- _Exercise prompt_
After locating the line with "Prediction: The modelled" below, output it and each following line exactly, stopping after the line with "What happens when". No pictures.

++++++++++

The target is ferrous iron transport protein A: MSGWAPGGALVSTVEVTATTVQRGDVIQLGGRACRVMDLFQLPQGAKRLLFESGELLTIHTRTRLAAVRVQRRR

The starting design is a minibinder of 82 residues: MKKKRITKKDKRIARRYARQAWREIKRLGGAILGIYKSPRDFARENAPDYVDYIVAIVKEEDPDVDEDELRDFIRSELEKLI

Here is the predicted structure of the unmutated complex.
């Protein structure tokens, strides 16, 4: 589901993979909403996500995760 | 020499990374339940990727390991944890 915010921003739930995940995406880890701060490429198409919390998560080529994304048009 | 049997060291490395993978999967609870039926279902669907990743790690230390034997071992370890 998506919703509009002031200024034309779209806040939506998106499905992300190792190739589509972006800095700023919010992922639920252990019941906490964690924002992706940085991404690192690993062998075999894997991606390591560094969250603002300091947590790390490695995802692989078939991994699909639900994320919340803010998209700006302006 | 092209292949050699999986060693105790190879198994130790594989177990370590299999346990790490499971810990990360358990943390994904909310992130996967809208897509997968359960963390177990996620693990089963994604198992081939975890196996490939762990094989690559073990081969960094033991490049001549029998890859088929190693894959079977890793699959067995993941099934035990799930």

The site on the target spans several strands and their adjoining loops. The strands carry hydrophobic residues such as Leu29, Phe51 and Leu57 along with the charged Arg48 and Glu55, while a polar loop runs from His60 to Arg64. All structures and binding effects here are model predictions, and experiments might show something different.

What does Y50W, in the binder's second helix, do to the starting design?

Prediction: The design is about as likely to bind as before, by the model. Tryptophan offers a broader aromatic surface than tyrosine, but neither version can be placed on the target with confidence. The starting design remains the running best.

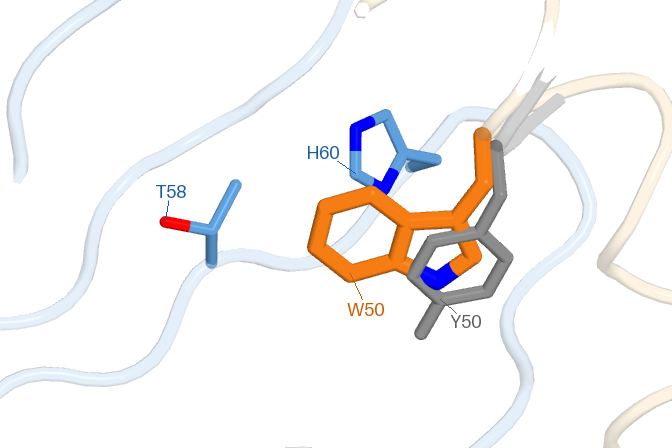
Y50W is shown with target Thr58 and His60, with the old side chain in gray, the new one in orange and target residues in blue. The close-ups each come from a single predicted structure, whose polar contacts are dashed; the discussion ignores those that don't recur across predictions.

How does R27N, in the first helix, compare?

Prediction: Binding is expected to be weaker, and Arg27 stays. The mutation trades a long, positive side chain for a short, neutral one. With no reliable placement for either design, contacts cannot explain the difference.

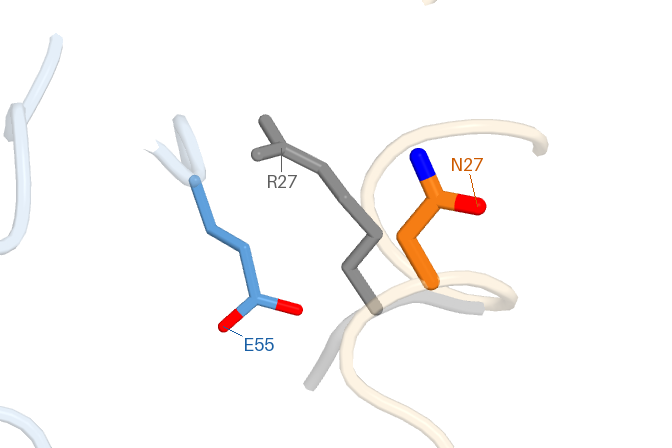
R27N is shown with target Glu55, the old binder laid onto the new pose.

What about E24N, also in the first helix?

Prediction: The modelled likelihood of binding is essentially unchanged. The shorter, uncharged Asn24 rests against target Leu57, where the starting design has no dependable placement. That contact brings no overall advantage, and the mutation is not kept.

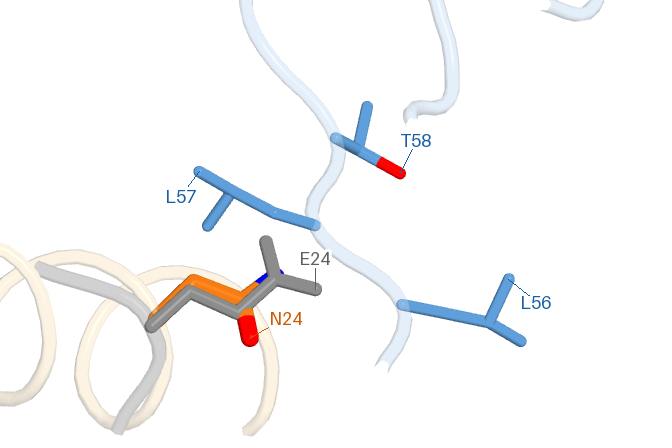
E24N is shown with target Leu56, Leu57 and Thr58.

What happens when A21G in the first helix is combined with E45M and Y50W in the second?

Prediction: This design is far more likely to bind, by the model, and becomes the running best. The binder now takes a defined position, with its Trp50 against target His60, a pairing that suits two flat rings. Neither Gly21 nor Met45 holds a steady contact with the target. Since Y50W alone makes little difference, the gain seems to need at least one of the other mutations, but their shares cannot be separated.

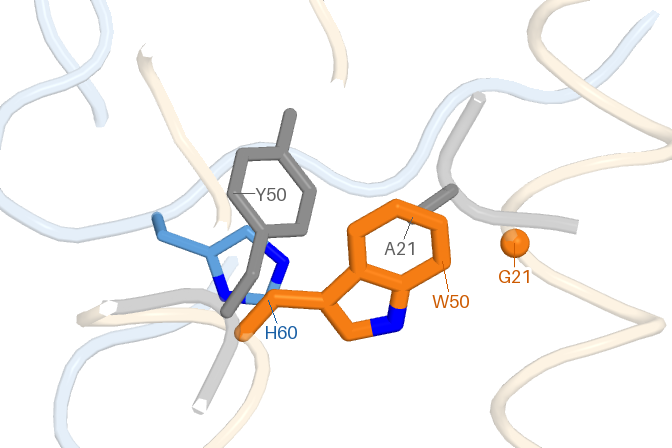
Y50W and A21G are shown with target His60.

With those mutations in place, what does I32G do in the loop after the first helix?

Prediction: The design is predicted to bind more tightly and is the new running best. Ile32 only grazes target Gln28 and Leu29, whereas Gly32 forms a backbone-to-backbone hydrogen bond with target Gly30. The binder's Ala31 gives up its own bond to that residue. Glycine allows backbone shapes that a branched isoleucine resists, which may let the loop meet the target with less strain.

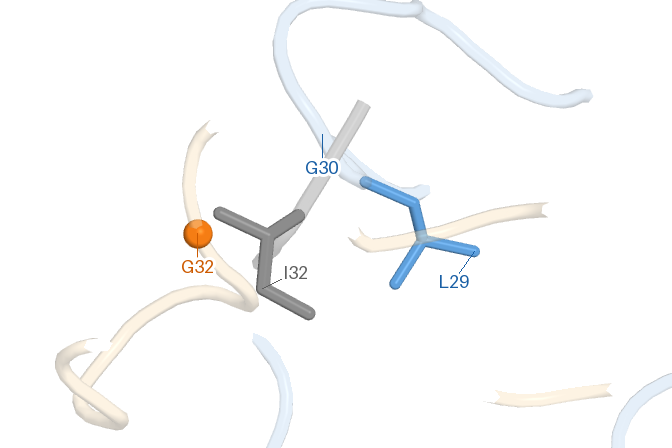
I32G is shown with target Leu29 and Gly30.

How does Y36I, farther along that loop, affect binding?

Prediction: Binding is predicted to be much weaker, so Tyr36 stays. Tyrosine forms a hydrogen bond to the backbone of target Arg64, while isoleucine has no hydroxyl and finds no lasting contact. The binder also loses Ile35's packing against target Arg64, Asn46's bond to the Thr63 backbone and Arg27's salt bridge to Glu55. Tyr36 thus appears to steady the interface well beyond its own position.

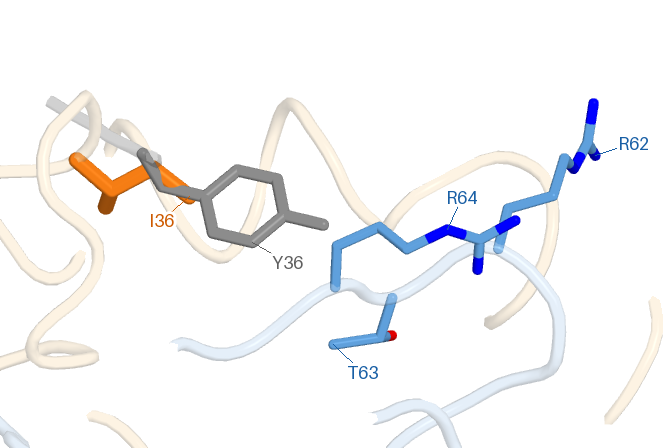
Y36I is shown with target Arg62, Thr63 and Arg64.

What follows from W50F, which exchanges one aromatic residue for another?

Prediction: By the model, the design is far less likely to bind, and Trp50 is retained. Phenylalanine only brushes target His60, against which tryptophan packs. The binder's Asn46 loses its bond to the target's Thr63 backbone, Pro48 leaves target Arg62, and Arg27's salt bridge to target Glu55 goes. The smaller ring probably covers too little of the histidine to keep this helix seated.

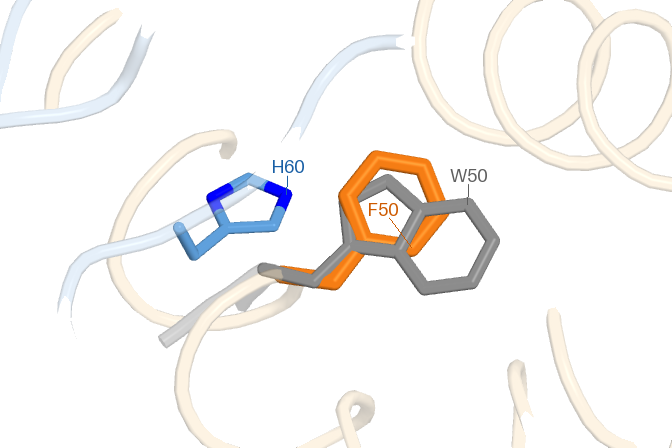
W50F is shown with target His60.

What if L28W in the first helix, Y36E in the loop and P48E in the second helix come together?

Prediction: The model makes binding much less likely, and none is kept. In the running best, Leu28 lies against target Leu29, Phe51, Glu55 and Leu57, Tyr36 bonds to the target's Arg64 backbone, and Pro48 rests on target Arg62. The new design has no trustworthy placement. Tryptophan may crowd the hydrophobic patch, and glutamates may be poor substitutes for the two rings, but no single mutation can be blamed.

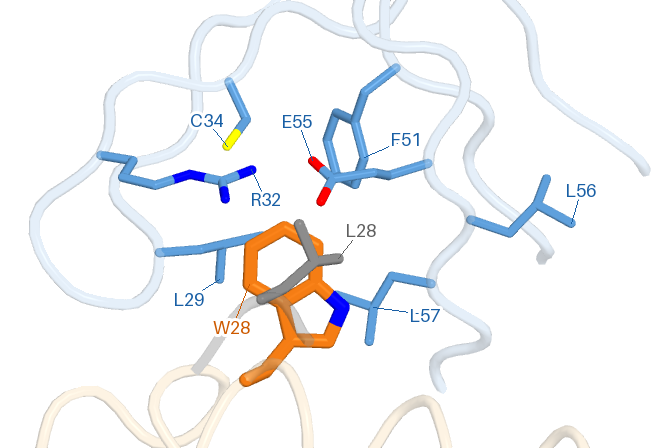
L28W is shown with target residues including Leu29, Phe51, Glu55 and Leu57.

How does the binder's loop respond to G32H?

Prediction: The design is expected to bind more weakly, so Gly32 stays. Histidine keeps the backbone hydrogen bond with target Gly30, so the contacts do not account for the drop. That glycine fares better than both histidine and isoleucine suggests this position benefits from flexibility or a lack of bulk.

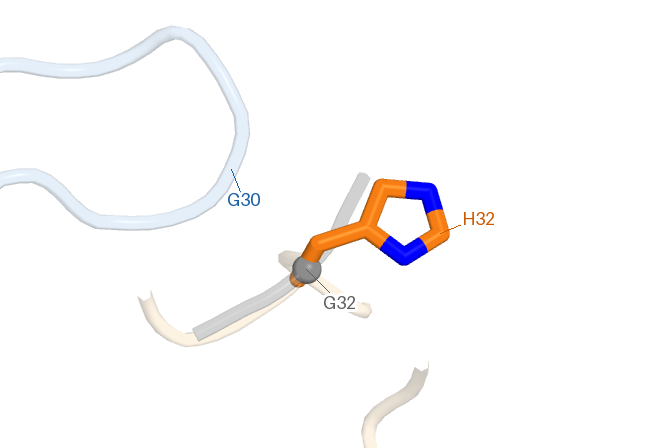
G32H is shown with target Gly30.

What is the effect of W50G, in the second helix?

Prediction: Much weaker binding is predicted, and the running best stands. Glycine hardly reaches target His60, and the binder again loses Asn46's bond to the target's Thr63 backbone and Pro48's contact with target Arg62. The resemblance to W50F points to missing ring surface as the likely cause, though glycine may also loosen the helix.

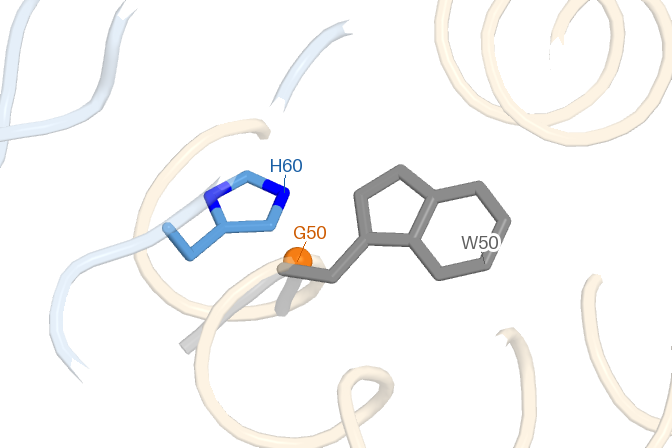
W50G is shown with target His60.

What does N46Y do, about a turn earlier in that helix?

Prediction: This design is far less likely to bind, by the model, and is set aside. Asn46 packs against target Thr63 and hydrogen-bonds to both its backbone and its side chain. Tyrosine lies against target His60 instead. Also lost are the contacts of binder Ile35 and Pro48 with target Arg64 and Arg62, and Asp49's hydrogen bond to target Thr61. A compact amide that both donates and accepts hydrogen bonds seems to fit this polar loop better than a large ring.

++++++++++

- _Solution for this task_
Prediction: The modelled likelihood of binding is essentially unchanged. The shorter, uncharged Asn24 rests against target Leu57, where the starting design has no dependable placement. That contact brings no overall advantage, and the mutation is not kept.

E24N is shown with target Leu56, Leu57 and Thr58.

What happens when A21G in the first helix is combined with E45M and Y50W in the second?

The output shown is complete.